Community‐based rehabilitation interventions for people with disabilities in low‐and middle‐income countries are effective

Added April 28, 2020

Citation: Iemmi V, Gibson L, Blanchet K, et al. Community‐based rehabilitation for people with disabilities in low‐and middle‐income countries: A systematic review. Campbell Systematic Reviews 2015; 11(1): 1-177

What is this: The COVID-19 pandemic is placing a strain on health and social care services. Existing research on community‐based rehabilitation for people with disabilities may provide policy makers with information to help with this.

In this Campbell systematic review, the authors searched for research that compared different types of community‐based rehabilitation interventions in low‐ and middle‐income countries for people with physical and mental disabilities. They restricted their search to studies published after 1976 but did not restrict by type or language of publication and did their search in July 2012. They included 10 randomised trials, 2 non‐randomised controlled studies, 2 controlled before‐after studies and 1 interrupted time series study. The studies focussed on physical disabilities (6 studies) or mental disabilities (9).
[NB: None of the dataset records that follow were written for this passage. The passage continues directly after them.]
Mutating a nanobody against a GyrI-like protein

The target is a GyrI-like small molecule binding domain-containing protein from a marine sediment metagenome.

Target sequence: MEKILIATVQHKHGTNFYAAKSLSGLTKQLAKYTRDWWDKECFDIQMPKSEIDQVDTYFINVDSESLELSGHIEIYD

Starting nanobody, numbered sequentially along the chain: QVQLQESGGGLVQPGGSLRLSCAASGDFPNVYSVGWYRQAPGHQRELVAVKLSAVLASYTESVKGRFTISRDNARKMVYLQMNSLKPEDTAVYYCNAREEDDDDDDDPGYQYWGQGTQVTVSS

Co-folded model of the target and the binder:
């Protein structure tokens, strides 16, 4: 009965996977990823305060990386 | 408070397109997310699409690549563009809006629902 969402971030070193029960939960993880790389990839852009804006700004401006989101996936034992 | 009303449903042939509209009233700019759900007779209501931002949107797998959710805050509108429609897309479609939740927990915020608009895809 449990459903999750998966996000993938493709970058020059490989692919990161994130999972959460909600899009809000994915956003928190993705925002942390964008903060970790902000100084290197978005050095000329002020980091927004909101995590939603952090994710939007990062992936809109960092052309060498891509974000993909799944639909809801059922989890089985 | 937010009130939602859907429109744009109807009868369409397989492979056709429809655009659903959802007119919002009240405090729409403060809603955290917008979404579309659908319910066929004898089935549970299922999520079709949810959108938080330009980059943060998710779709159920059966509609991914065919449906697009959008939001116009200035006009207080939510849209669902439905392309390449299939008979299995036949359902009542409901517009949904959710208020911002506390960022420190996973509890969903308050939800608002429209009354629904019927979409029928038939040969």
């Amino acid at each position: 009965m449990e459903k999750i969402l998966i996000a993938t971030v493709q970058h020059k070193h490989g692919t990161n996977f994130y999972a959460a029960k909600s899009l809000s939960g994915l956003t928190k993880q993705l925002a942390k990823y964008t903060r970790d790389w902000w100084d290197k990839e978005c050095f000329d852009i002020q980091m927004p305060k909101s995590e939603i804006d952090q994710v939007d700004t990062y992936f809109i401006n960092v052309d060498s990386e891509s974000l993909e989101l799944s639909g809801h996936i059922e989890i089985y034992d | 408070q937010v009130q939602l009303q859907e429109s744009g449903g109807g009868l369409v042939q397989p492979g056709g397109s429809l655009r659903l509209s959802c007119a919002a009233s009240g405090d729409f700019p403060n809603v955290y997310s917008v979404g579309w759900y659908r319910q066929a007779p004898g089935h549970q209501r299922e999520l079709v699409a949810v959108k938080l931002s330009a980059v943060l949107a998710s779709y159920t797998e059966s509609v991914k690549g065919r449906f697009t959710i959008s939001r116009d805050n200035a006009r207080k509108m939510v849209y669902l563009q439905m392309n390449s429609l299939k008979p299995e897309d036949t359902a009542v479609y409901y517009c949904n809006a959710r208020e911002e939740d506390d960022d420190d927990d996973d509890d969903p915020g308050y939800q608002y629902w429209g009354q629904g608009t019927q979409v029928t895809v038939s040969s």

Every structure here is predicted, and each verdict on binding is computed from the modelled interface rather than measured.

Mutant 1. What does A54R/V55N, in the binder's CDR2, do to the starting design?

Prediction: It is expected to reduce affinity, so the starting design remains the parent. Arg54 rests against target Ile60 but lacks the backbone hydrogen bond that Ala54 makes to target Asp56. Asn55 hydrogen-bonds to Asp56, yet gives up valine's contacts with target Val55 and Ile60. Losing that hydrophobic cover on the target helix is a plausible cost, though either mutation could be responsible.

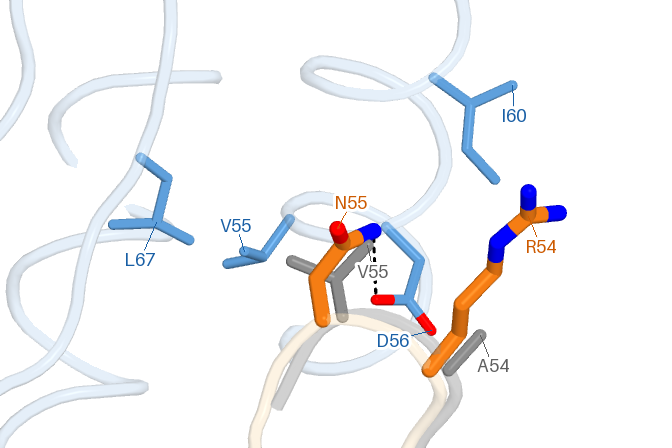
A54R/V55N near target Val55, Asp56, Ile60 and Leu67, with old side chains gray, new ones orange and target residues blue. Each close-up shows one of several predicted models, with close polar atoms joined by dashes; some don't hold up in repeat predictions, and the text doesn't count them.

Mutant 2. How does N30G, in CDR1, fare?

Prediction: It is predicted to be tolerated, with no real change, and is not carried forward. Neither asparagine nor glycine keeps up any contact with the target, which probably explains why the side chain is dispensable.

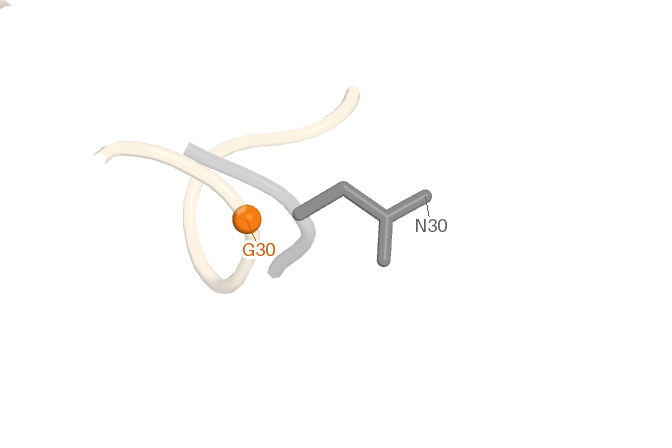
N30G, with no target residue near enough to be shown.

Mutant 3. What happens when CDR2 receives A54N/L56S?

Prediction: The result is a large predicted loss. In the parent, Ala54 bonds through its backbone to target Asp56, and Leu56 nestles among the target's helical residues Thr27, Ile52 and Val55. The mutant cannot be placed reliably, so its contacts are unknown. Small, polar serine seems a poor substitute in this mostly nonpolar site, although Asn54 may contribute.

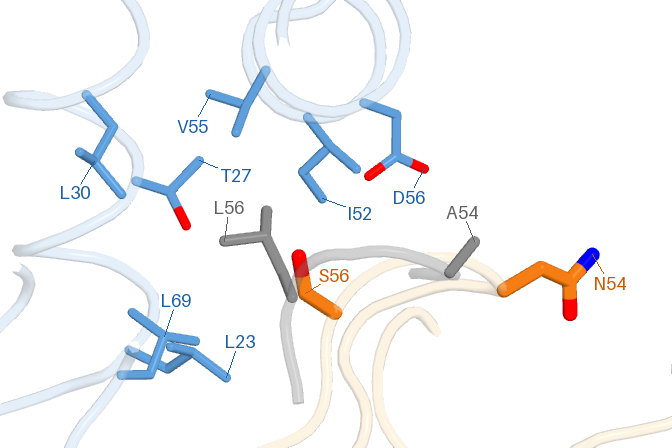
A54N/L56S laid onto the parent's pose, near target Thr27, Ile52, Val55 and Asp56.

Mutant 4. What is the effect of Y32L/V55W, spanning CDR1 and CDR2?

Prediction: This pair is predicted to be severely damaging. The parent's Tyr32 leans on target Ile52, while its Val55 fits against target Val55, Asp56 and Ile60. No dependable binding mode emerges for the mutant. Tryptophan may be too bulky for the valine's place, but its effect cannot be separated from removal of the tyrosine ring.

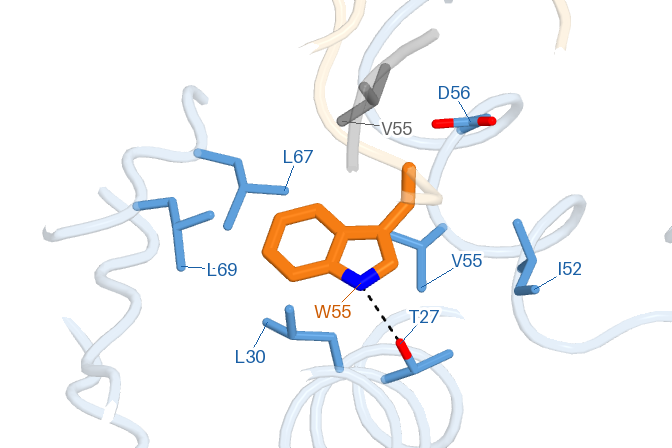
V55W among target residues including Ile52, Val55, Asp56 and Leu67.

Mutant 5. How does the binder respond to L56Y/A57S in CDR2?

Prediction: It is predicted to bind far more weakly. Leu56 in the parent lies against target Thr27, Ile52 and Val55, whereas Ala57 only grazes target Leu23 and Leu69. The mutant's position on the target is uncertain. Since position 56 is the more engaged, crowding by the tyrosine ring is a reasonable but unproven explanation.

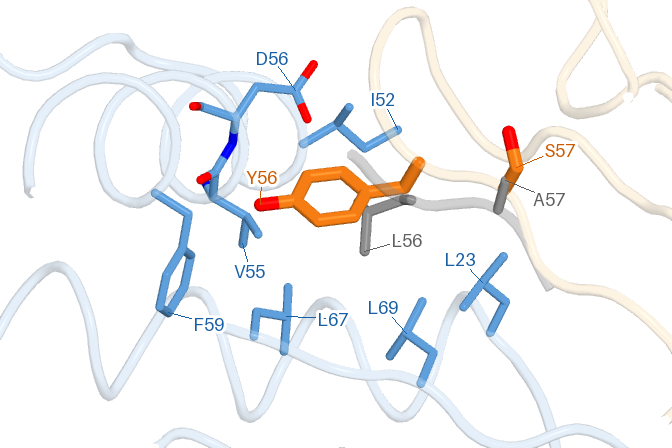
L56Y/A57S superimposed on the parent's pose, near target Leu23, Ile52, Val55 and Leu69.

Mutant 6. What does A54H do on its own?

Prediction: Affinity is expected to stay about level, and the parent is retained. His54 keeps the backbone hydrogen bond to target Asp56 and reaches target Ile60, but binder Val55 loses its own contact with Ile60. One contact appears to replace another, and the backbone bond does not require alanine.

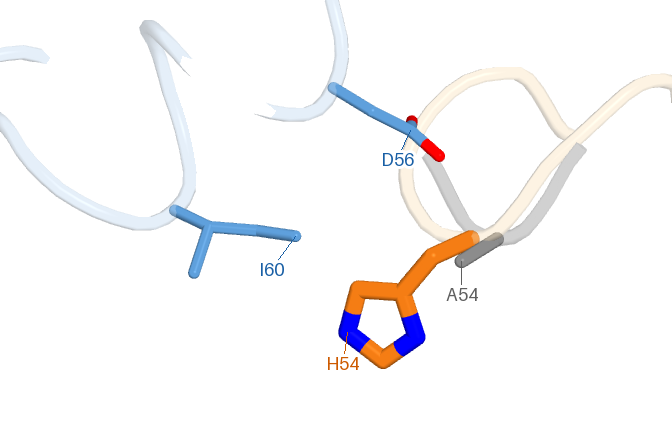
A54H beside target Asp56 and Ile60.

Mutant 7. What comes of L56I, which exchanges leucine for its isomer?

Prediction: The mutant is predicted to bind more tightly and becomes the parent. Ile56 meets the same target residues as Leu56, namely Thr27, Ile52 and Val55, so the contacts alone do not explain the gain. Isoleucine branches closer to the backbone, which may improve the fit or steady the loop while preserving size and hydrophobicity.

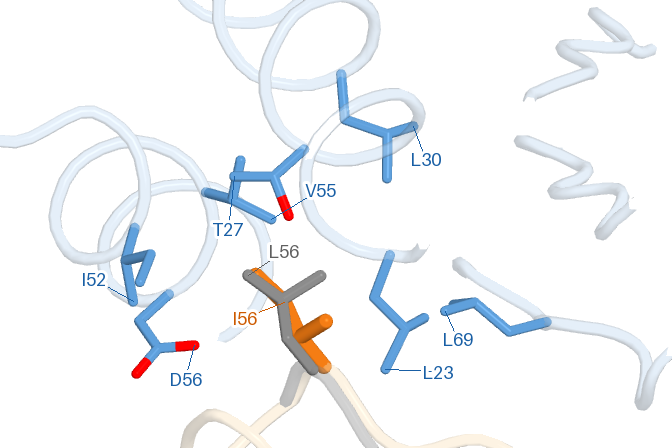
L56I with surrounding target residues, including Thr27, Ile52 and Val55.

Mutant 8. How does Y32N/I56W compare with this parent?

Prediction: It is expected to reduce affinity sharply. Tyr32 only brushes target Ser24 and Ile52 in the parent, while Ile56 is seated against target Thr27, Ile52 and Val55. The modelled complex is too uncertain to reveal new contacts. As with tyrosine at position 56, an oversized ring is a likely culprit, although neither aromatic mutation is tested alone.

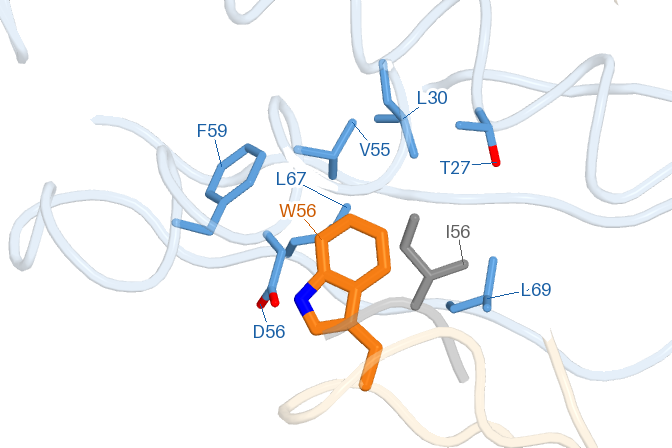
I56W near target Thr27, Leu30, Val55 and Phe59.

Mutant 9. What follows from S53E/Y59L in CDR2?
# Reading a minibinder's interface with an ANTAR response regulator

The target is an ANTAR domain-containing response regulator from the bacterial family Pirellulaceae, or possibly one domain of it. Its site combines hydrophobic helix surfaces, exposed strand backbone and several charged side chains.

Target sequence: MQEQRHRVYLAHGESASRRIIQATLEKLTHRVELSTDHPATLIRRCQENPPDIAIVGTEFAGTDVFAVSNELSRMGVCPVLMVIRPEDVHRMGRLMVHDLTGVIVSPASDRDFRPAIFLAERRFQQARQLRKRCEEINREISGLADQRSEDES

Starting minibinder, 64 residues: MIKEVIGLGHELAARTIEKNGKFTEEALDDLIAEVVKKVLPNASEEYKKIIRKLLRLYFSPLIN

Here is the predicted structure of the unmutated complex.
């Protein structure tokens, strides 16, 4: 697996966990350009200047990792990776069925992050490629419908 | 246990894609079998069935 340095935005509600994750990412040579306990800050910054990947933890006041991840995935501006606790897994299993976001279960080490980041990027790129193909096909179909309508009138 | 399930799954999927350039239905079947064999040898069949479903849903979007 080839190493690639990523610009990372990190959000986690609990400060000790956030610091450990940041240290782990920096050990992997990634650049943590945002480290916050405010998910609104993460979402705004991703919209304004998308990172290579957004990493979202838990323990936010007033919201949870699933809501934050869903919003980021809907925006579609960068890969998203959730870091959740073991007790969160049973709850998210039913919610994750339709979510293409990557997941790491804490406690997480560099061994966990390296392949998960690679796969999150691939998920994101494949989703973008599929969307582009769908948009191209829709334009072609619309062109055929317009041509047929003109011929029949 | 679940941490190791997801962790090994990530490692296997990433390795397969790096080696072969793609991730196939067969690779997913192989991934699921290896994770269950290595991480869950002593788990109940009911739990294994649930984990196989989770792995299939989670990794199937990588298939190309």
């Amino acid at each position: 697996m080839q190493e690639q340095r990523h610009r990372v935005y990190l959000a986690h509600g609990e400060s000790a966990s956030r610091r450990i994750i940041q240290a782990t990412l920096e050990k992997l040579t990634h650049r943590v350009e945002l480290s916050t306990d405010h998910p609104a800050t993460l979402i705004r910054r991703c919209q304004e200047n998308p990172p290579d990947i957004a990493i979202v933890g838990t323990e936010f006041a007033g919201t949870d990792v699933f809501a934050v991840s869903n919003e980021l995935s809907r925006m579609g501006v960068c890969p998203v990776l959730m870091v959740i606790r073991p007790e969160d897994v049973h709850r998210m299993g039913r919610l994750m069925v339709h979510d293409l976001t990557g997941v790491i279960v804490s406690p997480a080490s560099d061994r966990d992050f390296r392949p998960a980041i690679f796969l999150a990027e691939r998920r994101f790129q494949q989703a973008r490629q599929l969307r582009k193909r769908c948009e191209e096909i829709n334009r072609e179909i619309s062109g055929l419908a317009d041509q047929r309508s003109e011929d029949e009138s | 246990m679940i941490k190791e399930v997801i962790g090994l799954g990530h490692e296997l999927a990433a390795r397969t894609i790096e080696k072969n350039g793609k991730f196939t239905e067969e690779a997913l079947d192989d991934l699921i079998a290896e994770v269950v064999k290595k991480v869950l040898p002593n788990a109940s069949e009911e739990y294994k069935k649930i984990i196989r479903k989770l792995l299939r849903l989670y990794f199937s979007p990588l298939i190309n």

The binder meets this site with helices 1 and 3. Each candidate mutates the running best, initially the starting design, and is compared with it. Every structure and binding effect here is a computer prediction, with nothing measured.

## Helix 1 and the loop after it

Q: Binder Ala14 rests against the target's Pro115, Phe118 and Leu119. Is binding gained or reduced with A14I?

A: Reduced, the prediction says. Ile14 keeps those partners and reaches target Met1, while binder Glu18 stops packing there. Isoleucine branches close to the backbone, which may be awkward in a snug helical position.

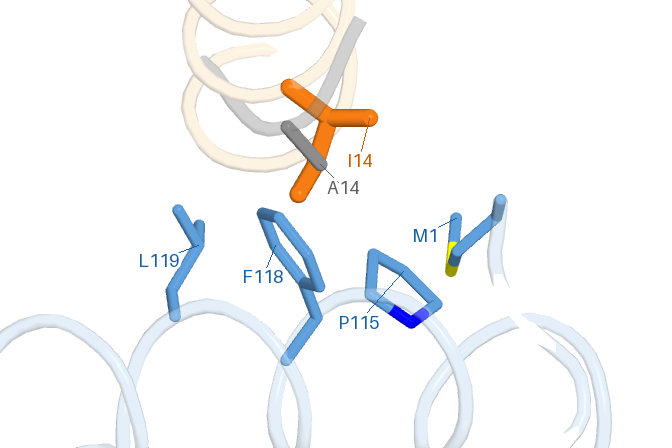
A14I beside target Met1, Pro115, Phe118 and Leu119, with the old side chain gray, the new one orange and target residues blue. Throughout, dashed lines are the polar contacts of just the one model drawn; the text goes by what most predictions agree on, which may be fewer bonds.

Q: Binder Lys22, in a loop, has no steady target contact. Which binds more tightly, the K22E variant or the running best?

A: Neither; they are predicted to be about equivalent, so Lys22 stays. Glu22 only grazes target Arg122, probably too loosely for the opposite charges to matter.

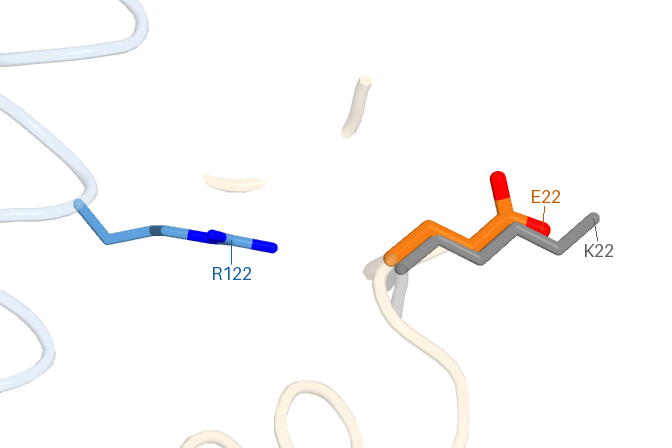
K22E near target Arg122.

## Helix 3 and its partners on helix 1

What works: Community‐based rehabilitation interventions improved clinical outcomes and enhanced functioning and quality of life of people with a disability in low- and middle-income countries.

Community‐based rehabilitation interventions had positive impact on the lives of people with physical disabilities (stroke and chronic obstructive pulmonary disease) and people with mental disabilities (schizophrenia, dementia and intellectual impairment), and for the carers of people with dementia.

What doesn’t work: Nothing noted.

What is uncertain: The cost-effectiveness of community‐based rehabilitation for people with disabilities in low‐and middle‐income countries is uncertain.

 

Disclaimer: This summary has been written by staff and volunteers of Evidence Aid in order to make the content of the original document accessible to decision makers who are searching for the available evidence on the coronavirus (COVID-19) but may not have the time, initially, to read the original report in full. This summary is not intended as a substitute for the medical advice of physicians, other health workers, professional associations, guideline developers, or national governments and international agencies. If readers of this summary think that the evidence that is presented within it is relevant to their decision-making they should refer to the content and details of the original article, and the advice and guidelines offered by other sources of expertise, before making decisions. Evidence Aid cannot be held responsible for any decisions made about the coronavirus (COVID-19) on the basis of this summary alone.